The use of Keras with Tensor Flow applied to neural models and data analysis

C. Jarne. Universidad Nacional de Quilmes Departamento de Ciencia y Tecnología.

This tutorial will help participants implement and explore simple neural models using Keras [1] as well as the implementation of neural networks to apply Deep learning tools for data analysis. It will include an introduction to modelling and hands-on exercises. The tutorial will focus on using Keras, which is an open-source framework to develop Neural Networks for rapid prototyping and simulation with TensorFlow [2] as backend. The tutorial will show how models can be built and explored using python. The hands-on exercises will demonstrate how Keras can be used to rapidly explore the dynamics of the network. 

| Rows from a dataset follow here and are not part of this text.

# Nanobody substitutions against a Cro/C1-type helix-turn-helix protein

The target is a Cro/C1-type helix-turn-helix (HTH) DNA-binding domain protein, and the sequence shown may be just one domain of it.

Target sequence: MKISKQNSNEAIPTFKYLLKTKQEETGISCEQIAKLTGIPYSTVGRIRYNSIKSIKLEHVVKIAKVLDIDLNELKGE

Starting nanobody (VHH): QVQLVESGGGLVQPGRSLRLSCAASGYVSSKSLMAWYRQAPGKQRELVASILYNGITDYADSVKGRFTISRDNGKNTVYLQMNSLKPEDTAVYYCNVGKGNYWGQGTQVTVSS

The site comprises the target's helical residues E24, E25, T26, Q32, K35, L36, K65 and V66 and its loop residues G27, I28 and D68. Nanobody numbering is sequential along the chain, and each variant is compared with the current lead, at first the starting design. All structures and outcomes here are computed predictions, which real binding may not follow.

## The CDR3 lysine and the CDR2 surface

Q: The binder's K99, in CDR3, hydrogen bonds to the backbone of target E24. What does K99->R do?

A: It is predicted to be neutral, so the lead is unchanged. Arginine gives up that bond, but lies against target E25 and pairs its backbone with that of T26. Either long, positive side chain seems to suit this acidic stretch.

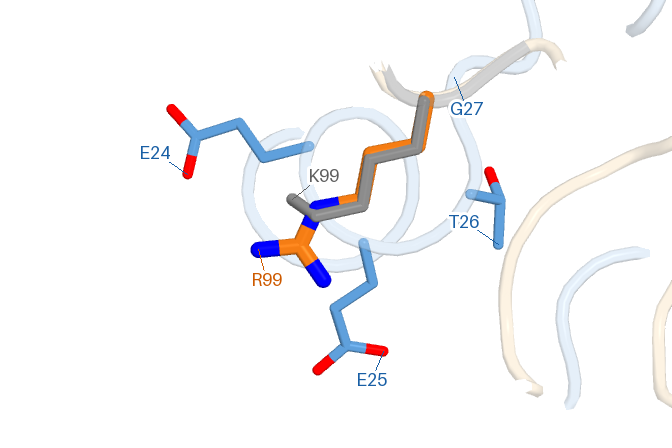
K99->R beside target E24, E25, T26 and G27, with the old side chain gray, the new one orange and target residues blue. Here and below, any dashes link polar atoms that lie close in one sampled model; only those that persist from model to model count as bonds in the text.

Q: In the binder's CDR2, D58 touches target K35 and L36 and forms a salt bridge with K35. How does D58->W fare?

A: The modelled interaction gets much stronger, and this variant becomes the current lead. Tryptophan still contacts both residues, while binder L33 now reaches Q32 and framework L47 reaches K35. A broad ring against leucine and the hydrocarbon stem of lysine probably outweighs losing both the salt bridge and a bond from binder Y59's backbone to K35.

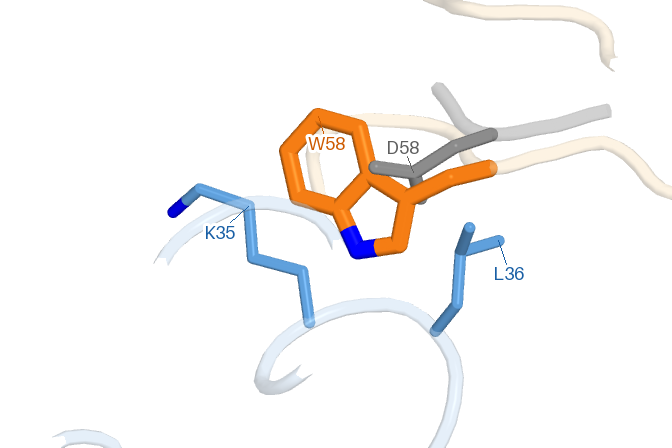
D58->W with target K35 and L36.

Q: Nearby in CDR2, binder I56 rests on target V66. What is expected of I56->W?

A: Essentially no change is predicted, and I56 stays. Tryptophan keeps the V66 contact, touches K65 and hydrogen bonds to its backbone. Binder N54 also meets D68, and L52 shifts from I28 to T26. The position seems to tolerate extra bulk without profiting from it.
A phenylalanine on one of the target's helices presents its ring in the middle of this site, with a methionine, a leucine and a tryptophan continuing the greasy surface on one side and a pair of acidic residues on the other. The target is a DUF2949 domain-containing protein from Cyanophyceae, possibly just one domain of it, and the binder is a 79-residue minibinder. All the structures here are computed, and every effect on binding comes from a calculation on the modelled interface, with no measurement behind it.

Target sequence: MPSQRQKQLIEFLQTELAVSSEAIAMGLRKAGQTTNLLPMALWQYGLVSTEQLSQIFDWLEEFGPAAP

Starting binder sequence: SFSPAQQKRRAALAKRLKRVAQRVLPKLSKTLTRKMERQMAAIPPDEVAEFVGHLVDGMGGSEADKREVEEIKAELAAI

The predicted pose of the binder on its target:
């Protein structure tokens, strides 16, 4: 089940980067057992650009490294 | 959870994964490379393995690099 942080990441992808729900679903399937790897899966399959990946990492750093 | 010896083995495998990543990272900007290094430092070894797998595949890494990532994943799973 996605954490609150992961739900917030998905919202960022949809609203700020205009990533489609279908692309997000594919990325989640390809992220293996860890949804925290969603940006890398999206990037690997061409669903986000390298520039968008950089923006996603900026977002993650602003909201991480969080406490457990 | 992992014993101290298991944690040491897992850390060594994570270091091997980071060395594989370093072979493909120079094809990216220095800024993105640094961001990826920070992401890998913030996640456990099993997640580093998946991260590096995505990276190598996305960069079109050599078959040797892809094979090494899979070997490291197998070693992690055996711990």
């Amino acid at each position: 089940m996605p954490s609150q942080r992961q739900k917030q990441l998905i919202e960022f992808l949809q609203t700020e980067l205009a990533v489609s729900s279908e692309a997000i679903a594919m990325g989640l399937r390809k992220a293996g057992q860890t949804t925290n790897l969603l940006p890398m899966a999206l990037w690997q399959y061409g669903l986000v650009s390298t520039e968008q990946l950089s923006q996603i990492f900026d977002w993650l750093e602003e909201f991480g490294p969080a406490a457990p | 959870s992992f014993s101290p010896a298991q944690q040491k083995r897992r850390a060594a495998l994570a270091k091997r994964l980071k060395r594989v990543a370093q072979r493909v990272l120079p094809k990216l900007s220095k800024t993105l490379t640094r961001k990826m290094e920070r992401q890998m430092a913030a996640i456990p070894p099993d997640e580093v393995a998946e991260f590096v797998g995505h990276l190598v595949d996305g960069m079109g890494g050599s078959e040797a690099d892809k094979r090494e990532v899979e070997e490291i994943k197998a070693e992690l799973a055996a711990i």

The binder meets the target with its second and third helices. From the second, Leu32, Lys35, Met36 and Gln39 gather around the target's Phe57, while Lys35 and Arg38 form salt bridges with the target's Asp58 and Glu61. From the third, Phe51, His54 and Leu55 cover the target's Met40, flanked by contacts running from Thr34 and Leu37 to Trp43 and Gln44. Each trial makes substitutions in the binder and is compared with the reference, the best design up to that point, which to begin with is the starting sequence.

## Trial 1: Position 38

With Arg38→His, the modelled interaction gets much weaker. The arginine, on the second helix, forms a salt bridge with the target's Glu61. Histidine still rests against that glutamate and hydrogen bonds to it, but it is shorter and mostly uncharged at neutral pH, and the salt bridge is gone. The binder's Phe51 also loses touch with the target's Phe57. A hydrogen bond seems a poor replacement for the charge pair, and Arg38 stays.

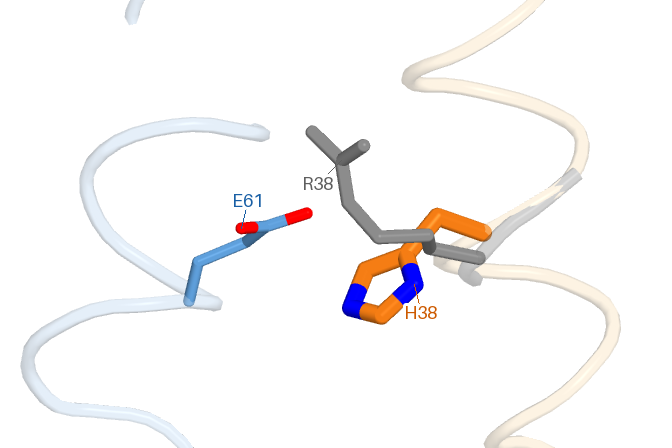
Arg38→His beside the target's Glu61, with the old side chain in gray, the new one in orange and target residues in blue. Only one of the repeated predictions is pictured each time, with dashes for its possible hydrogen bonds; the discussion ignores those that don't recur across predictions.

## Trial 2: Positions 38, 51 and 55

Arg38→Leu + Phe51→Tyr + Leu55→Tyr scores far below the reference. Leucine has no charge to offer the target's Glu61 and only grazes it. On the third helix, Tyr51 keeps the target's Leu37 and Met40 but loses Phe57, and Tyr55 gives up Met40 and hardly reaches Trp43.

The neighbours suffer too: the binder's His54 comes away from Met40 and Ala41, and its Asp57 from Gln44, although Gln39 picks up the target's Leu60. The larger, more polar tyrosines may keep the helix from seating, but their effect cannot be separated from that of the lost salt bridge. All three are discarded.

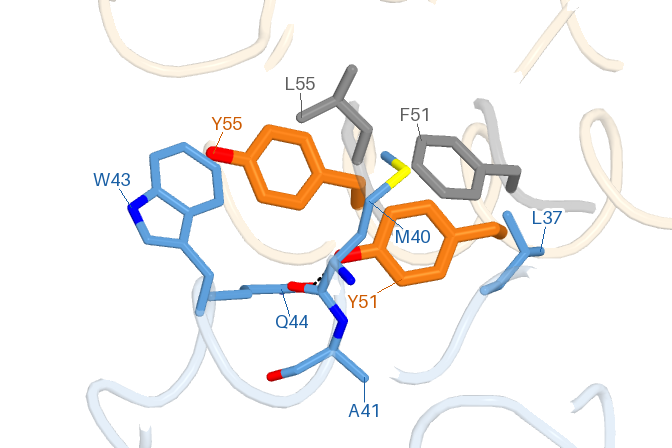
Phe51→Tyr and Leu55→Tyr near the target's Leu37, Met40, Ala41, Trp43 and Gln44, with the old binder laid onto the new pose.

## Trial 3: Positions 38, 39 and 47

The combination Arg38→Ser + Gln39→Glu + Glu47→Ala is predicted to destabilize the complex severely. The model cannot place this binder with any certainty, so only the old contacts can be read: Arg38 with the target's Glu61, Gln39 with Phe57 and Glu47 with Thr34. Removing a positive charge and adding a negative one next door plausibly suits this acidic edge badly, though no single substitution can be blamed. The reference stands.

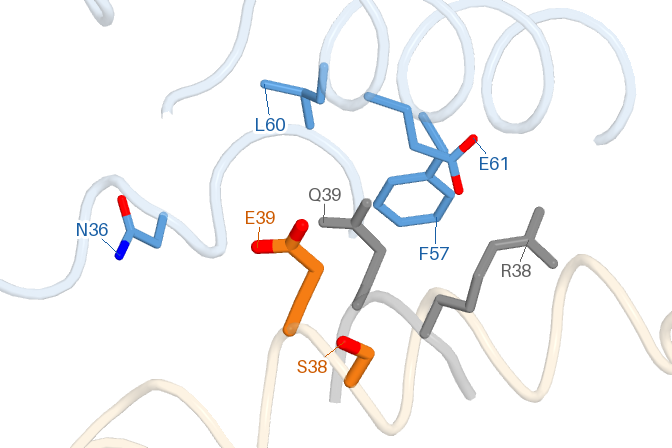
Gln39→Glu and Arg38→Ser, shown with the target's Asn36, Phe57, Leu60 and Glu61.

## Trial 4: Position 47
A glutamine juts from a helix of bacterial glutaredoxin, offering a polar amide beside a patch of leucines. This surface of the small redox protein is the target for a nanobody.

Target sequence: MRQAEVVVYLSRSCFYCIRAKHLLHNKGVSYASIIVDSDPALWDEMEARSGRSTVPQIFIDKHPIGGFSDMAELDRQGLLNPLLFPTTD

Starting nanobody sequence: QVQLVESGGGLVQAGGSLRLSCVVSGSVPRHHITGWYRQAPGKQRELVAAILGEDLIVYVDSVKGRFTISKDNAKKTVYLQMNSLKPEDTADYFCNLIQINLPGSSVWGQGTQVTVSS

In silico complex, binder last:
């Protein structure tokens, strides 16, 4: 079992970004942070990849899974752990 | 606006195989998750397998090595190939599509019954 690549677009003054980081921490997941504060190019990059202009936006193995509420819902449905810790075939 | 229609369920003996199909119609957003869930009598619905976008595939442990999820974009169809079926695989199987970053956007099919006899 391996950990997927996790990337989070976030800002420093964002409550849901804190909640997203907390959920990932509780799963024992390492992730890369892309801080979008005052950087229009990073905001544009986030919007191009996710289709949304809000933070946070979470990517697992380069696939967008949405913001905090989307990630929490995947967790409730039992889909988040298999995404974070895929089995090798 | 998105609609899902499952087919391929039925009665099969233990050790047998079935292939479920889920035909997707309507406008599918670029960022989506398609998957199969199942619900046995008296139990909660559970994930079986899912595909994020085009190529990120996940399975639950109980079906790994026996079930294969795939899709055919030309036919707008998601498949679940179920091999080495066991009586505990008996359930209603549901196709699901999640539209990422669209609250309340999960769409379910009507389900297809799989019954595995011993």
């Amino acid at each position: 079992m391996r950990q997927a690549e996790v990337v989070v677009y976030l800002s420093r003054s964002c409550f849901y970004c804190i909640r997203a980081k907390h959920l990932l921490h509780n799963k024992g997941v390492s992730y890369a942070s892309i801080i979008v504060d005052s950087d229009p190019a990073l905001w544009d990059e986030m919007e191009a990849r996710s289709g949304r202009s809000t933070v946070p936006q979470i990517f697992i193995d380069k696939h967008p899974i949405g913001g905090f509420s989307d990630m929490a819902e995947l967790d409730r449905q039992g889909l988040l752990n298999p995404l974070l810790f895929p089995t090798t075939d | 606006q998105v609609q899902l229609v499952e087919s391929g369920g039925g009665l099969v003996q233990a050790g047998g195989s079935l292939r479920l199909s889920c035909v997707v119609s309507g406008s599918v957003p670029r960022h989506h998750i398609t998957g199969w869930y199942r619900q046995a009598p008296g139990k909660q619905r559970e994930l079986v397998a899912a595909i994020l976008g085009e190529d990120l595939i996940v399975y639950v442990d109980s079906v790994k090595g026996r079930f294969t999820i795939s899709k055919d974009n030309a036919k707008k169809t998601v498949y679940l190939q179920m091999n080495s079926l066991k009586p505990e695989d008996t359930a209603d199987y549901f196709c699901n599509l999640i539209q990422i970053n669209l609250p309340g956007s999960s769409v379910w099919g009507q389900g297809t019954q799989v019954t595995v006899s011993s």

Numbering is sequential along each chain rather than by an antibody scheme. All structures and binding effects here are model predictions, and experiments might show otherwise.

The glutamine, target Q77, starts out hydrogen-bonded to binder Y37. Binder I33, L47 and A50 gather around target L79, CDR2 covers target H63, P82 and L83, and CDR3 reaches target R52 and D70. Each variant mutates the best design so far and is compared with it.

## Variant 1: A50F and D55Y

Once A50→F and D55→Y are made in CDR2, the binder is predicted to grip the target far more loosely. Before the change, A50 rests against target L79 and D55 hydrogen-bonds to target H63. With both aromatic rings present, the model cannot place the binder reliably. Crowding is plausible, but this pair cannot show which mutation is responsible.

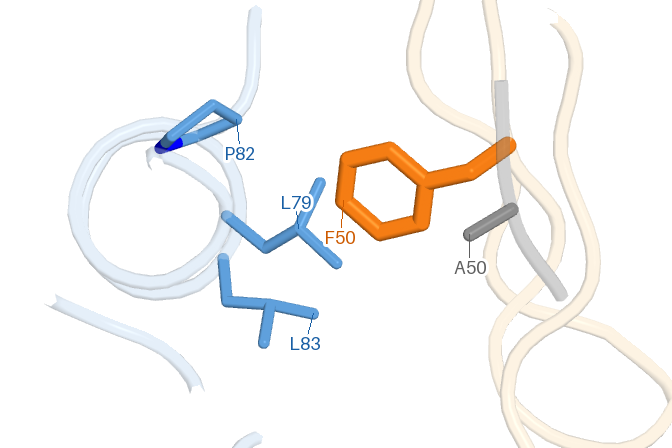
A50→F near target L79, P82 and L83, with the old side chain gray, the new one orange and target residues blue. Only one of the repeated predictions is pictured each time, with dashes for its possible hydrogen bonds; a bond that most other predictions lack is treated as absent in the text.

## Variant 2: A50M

Keras is a framework that greatly simplifies the design and implementation of Neural Networks of many kinds (Regular classifiers, Convolutional Neural Networks, LSTM, among others). In this mini-course, we will study implementations of neural networks with Keras. It is split into two sections: On one side, we will introduce the main features of Keras, showcasing some examples, and then, we will do a set of two guided online hands-on exercises to strengthen the knowledge.

For this tutorial, you will need very basic knowledge of NumPy, SciPy, and matplotlib. To be able to carry out the tutorial, students only need to use Google Colab

 Duration 1.5–2 hours

Exercises will be available for the date of the Tutorial


[1] Francois Chollet et al. Keras., 2015.

[2] Martín Abadi, et al. TensorFlow: Large-scale machine learning on heterogeneous systems, 2015.

[3] Deep Learning And Reinforcement Summer School (DLRLSS):

[4] Deep Learning with Keras. Antonio Gulli Sujit Pal. Packt Publishing Ltd. 2017.